• **Action item**
Collect every line in the records below that contains the word "minibinder".

[Dataset entries]
========

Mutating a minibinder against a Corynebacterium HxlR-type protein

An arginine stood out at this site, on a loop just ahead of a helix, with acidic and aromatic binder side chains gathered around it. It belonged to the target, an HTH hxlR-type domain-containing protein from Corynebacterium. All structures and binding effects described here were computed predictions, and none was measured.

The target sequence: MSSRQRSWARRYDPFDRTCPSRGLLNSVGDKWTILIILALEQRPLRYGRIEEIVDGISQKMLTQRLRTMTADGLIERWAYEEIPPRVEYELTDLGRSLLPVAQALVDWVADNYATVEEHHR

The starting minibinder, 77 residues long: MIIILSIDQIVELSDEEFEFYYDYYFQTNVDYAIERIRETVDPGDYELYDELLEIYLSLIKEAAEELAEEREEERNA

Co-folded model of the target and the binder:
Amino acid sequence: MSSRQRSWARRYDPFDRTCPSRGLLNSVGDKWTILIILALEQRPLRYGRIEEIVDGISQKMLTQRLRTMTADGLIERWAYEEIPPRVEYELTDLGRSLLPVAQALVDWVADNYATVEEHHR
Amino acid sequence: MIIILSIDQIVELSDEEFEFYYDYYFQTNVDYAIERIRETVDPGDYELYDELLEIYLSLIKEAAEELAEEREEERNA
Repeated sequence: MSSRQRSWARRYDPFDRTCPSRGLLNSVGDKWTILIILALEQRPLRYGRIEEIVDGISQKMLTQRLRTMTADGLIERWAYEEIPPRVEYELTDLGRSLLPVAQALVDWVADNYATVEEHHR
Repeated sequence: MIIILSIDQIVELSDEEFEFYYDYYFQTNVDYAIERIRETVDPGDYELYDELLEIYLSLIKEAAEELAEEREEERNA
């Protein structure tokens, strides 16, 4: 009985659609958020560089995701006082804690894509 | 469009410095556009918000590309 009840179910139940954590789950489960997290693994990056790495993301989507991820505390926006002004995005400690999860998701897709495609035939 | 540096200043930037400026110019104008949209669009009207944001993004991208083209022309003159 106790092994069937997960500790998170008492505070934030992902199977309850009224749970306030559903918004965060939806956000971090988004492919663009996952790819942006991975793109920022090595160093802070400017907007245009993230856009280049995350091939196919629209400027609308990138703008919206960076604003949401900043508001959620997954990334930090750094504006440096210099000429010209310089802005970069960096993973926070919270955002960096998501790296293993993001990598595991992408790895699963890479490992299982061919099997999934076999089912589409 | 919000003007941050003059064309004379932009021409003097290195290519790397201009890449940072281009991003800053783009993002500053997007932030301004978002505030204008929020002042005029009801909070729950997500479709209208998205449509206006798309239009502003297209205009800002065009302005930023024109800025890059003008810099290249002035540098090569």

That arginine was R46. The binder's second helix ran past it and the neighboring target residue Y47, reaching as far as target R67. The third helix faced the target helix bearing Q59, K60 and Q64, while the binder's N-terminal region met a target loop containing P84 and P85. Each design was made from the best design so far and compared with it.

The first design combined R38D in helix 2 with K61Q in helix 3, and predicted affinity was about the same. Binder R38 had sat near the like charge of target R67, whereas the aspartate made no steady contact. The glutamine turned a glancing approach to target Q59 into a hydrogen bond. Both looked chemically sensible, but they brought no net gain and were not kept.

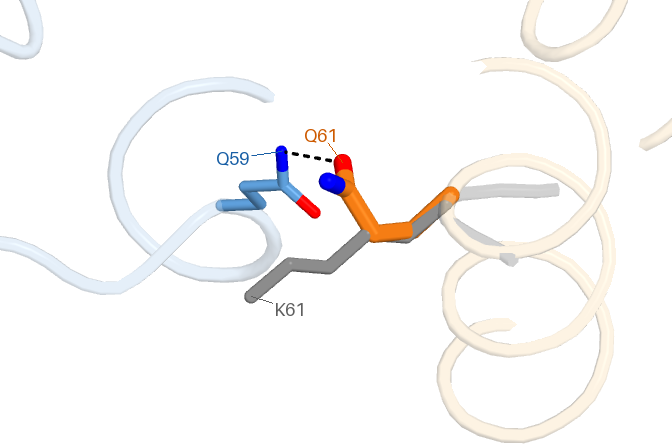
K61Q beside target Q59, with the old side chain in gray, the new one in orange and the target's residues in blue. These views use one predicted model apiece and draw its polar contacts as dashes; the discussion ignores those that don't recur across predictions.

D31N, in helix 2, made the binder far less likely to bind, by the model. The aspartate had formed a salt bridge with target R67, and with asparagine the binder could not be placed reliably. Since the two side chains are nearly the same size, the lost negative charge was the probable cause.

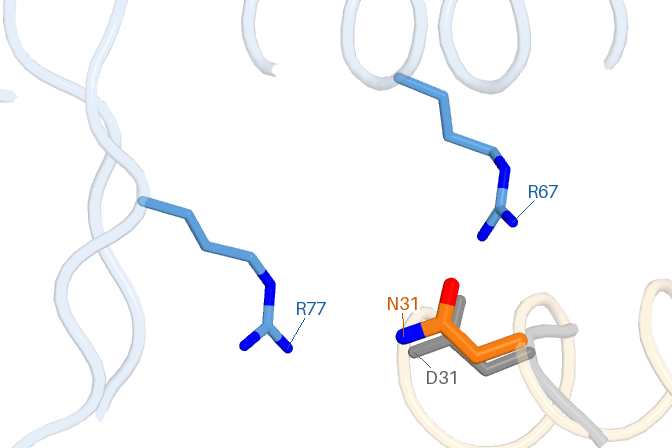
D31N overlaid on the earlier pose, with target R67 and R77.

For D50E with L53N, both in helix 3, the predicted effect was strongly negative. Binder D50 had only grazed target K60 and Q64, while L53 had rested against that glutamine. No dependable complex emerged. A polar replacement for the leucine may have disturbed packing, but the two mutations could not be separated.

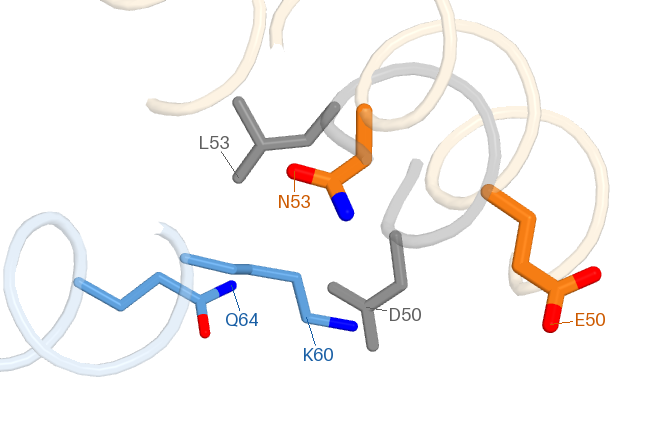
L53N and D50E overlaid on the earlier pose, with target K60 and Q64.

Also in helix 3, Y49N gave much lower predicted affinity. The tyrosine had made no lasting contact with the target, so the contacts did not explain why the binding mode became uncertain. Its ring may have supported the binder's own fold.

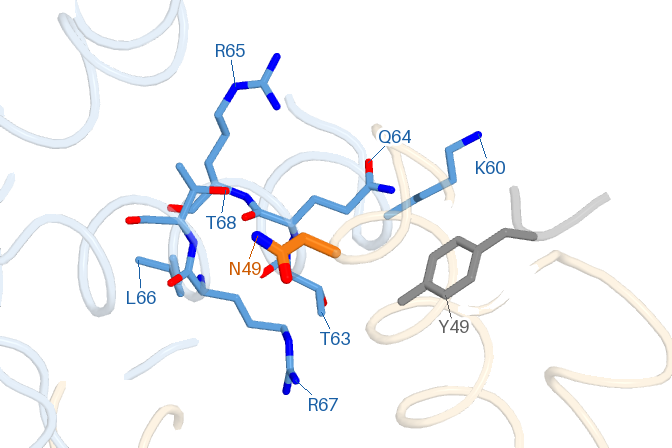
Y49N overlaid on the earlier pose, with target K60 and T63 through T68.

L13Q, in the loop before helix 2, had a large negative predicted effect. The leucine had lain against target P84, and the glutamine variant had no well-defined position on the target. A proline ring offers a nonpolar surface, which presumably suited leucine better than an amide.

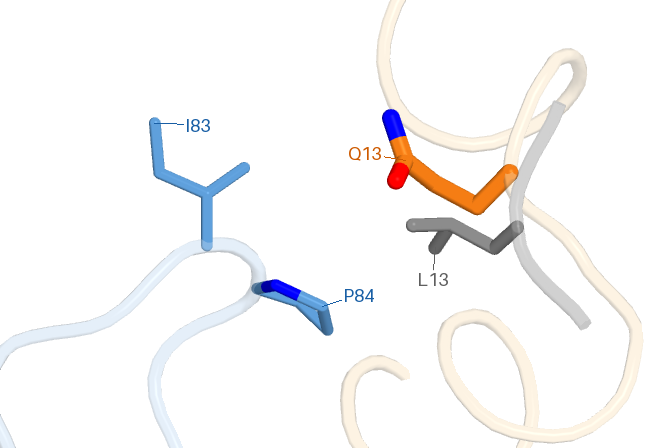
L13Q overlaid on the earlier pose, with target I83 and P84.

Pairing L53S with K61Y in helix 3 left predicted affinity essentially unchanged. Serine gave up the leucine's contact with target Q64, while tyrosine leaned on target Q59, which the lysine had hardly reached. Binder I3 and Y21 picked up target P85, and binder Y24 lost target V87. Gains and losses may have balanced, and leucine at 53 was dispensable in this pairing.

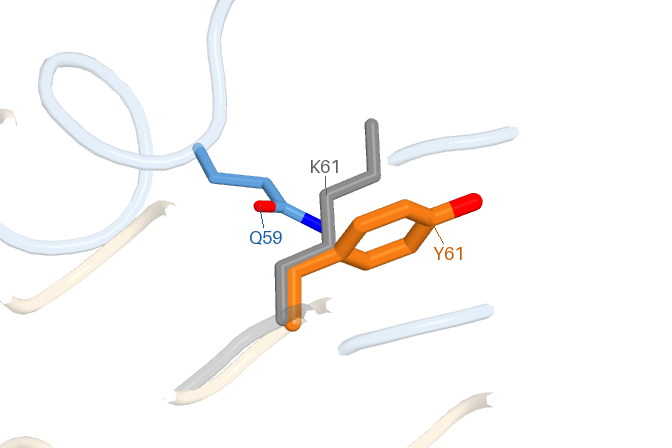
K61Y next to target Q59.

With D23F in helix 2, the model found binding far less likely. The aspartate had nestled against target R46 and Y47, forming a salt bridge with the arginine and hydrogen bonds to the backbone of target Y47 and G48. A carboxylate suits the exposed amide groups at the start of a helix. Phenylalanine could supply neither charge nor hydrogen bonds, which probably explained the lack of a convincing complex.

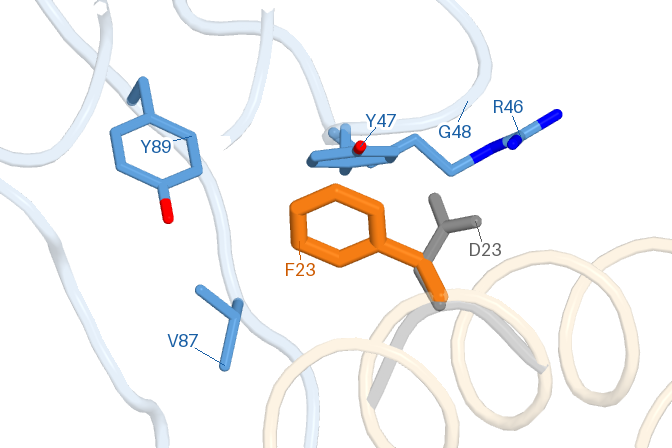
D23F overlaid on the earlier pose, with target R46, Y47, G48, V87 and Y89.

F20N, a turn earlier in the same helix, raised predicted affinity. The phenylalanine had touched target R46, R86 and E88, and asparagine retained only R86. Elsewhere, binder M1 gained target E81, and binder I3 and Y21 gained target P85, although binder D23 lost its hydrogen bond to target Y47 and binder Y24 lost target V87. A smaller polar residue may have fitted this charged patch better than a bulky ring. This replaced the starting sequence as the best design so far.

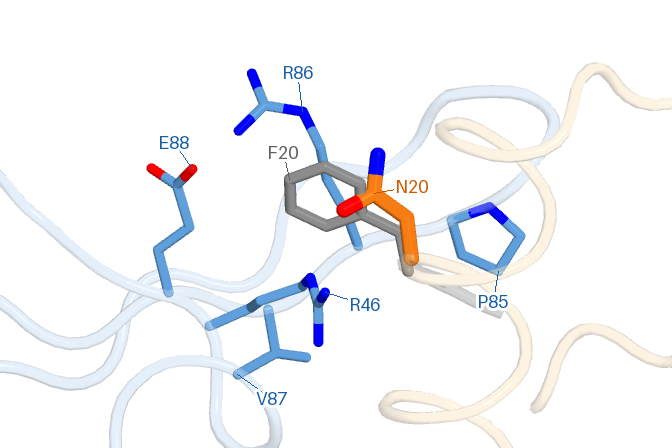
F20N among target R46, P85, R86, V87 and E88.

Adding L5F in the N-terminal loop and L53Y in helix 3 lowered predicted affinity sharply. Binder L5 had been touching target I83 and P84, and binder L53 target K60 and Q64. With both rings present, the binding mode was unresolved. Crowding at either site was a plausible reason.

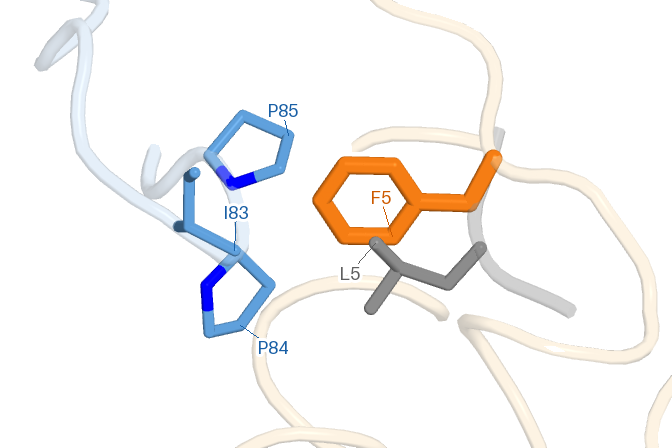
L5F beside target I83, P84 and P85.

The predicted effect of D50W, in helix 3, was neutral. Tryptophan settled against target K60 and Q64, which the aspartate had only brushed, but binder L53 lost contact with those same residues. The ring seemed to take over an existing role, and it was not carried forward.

========

• **Answer space**
Mutating a minibinder against a Corynebacterium HxlR-type protein
The starting minibinder, 77 residues long: MIIILSIDQIVELSDEEFEFYYDYYFQTNVDYAIERIRETVDPGDYELYDELLEIYLSLIKEAAEELAEEREEERNA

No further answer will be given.